Your goal :: Starting with the line below that holds "I34F and S38T beside" and stopping after the line that holds "User: Building on", transcribe the lines exactly, leaving out all pictures.

Source records:
# # #
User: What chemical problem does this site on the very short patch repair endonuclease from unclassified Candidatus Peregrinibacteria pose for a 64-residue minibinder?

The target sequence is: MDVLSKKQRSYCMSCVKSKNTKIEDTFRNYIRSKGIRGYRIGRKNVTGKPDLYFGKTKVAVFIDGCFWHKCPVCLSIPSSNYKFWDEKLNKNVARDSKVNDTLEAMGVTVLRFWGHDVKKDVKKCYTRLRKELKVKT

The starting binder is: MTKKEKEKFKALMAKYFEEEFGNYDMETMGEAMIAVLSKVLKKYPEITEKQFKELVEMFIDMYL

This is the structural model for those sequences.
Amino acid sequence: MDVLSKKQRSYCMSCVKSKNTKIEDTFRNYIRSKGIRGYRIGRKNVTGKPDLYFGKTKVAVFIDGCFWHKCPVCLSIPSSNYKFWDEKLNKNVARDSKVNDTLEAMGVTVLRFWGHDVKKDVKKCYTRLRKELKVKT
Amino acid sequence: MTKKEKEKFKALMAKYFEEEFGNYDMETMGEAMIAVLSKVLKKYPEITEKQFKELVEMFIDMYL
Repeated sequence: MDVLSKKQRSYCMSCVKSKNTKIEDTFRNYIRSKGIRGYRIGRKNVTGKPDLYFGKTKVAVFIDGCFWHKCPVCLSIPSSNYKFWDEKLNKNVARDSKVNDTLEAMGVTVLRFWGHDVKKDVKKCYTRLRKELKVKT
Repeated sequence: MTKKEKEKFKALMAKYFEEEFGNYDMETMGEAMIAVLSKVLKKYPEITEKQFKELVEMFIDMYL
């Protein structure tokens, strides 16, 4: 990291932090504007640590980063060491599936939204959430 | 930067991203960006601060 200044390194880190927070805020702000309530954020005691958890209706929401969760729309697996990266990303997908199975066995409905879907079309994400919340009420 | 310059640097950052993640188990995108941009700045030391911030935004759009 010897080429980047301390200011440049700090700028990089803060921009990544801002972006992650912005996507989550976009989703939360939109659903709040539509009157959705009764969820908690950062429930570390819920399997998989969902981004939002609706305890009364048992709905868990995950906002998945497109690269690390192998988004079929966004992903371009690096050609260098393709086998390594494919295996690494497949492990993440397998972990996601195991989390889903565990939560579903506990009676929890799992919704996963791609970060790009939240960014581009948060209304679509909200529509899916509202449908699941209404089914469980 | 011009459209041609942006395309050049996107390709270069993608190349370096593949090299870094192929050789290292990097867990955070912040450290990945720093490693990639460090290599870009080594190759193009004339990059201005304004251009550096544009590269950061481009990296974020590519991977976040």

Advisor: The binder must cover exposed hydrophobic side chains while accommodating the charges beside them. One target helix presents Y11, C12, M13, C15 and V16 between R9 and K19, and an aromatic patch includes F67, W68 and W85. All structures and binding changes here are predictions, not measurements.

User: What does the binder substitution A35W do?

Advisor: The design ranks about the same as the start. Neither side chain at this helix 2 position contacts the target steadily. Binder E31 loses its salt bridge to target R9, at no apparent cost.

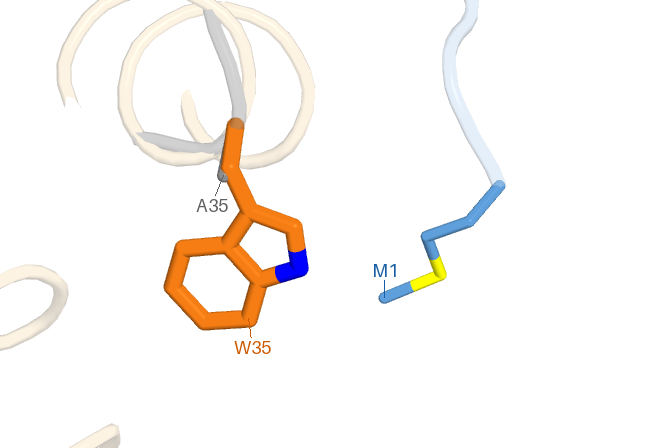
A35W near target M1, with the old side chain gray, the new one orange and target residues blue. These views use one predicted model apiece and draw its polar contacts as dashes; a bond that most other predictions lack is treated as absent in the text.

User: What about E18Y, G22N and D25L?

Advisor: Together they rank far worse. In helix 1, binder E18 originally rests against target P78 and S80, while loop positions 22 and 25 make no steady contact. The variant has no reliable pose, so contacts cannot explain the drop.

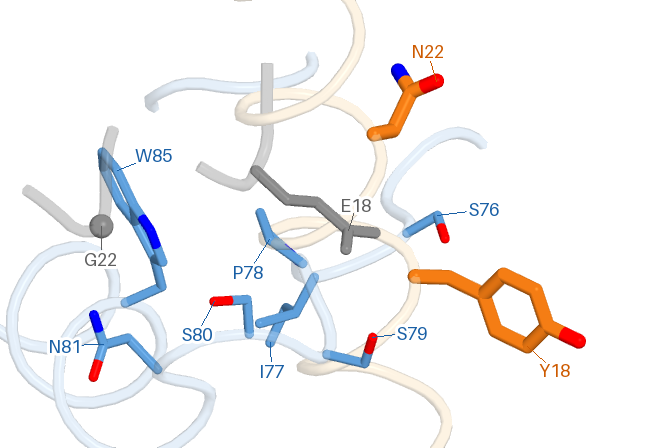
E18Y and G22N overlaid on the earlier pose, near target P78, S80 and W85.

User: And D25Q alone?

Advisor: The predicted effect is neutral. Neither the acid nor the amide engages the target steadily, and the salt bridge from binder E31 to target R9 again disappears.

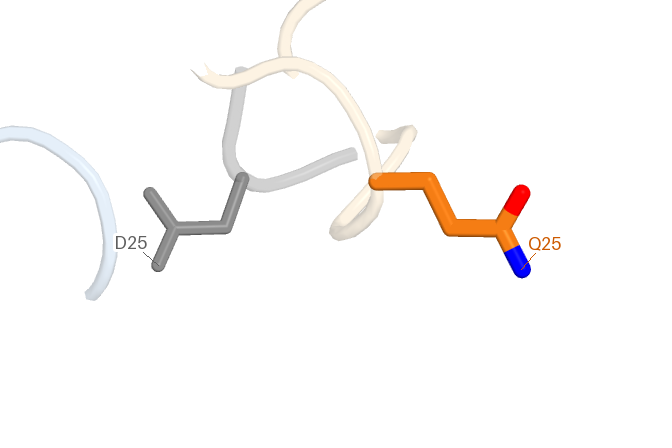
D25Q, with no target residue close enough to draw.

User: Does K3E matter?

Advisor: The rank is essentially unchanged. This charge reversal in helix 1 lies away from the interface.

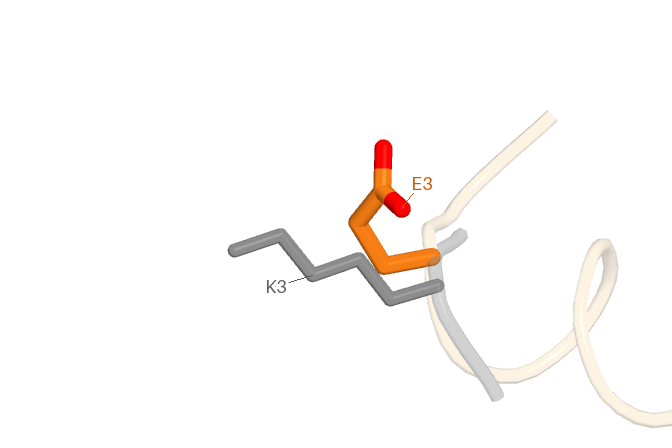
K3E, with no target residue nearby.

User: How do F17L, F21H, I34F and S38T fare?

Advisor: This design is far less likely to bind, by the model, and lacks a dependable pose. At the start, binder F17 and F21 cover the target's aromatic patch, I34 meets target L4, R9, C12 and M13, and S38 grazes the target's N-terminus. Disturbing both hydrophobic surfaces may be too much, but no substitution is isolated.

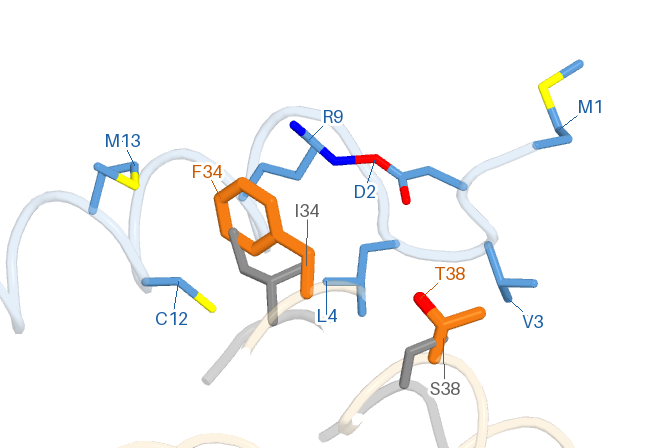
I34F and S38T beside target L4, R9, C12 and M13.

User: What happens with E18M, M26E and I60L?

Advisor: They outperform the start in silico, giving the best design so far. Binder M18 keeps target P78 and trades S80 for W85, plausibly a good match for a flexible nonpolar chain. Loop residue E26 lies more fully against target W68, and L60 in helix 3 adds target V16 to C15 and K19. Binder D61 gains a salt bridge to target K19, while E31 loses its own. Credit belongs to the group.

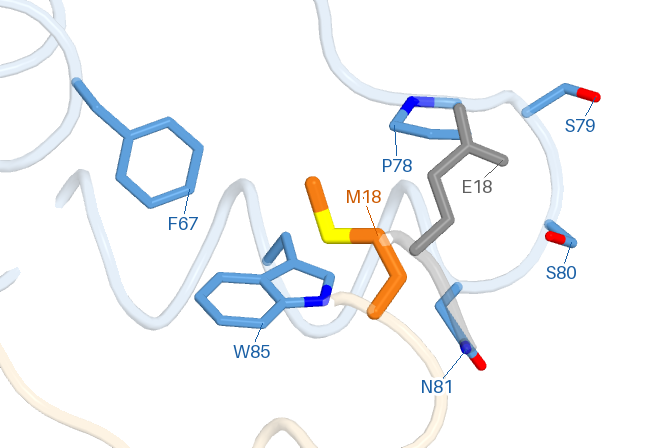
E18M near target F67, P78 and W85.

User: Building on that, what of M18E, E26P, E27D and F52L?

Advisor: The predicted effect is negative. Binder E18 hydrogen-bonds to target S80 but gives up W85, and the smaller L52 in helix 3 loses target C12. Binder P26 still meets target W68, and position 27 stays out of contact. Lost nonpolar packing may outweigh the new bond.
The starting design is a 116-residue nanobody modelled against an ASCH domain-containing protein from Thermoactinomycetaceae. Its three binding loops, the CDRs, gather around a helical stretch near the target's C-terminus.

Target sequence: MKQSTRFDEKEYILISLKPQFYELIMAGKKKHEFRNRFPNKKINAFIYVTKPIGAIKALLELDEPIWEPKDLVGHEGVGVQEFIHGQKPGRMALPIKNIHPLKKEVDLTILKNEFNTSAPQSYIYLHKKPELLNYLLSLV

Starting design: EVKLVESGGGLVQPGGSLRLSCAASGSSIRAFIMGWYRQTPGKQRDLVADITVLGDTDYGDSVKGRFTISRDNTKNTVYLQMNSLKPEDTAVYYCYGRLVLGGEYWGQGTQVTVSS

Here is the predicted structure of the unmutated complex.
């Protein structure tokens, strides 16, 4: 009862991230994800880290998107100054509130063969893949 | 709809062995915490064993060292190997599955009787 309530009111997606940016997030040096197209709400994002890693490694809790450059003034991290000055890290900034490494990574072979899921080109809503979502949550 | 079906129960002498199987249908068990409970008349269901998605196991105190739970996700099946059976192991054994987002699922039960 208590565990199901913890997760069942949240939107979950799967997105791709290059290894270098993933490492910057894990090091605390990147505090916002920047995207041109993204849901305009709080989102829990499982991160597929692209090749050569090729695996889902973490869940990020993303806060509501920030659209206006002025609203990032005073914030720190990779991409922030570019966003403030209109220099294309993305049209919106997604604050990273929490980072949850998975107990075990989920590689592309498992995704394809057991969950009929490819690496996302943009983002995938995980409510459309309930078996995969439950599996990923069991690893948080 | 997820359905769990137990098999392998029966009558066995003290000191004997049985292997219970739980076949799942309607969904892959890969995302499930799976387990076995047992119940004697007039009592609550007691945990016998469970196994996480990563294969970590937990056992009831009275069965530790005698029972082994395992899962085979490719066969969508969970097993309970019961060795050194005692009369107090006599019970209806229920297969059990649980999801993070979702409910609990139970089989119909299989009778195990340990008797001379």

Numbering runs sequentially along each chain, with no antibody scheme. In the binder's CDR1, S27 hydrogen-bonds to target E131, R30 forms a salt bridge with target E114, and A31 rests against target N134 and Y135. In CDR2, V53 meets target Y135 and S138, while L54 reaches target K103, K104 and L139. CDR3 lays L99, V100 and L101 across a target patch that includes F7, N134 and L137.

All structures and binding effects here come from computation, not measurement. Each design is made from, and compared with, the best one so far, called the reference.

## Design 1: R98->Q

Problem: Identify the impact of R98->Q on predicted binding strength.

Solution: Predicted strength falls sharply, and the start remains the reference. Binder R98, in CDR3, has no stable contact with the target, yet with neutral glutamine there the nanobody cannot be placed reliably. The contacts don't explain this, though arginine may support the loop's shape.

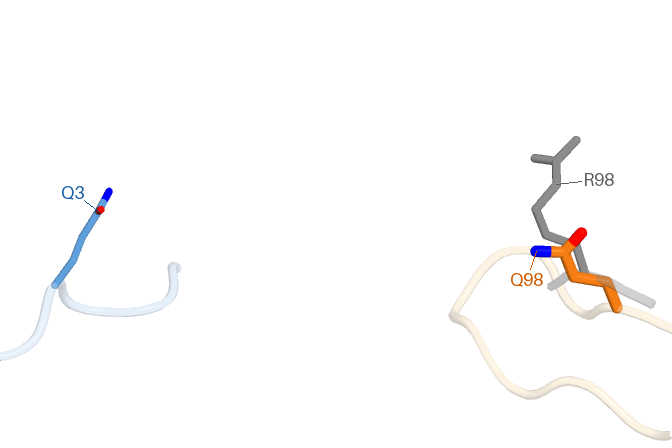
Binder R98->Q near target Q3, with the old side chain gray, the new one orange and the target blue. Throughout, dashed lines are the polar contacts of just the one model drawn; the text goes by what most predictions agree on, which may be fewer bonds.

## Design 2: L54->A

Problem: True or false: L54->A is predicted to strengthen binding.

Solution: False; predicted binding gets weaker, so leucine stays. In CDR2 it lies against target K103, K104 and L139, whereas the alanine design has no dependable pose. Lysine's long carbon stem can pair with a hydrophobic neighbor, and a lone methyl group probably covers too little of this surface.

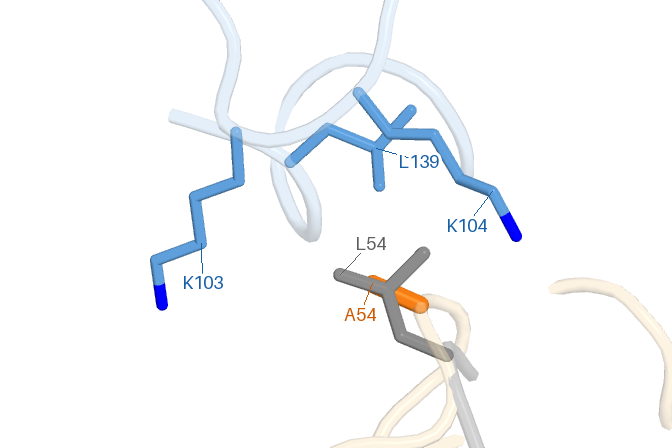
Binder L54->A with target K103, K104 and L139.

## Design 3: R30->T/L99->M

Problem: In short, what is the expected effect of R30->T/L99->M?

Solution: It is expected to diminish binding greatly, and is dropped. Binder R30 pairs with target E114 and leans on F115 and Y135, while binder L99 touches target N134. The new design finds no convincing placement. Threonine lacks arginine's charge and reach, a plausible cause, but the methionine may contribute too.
# # #
Exercise response ::
I34F and S38T beside target L4, R9, C12 and M13.

User: What happens with E18M, M26E and I60L?

Advisor: They outperform the start in silico, giving the best design so far. Binder M18 keeps target P78 and trades S80 for W85, plausibly a good match for a flexible nonpolar chain. Loop residue E26 lies more fully against target W68, and L60 in helix 3 adds target V16 to C15 and K19. Binder D61 gains a salt bridge to target K19, while E31 loses its own. Credit belongs to the group.

E18M near target F67, P78 and W85.

User: Building on that, what of M18E, E26P, E27D and F52L?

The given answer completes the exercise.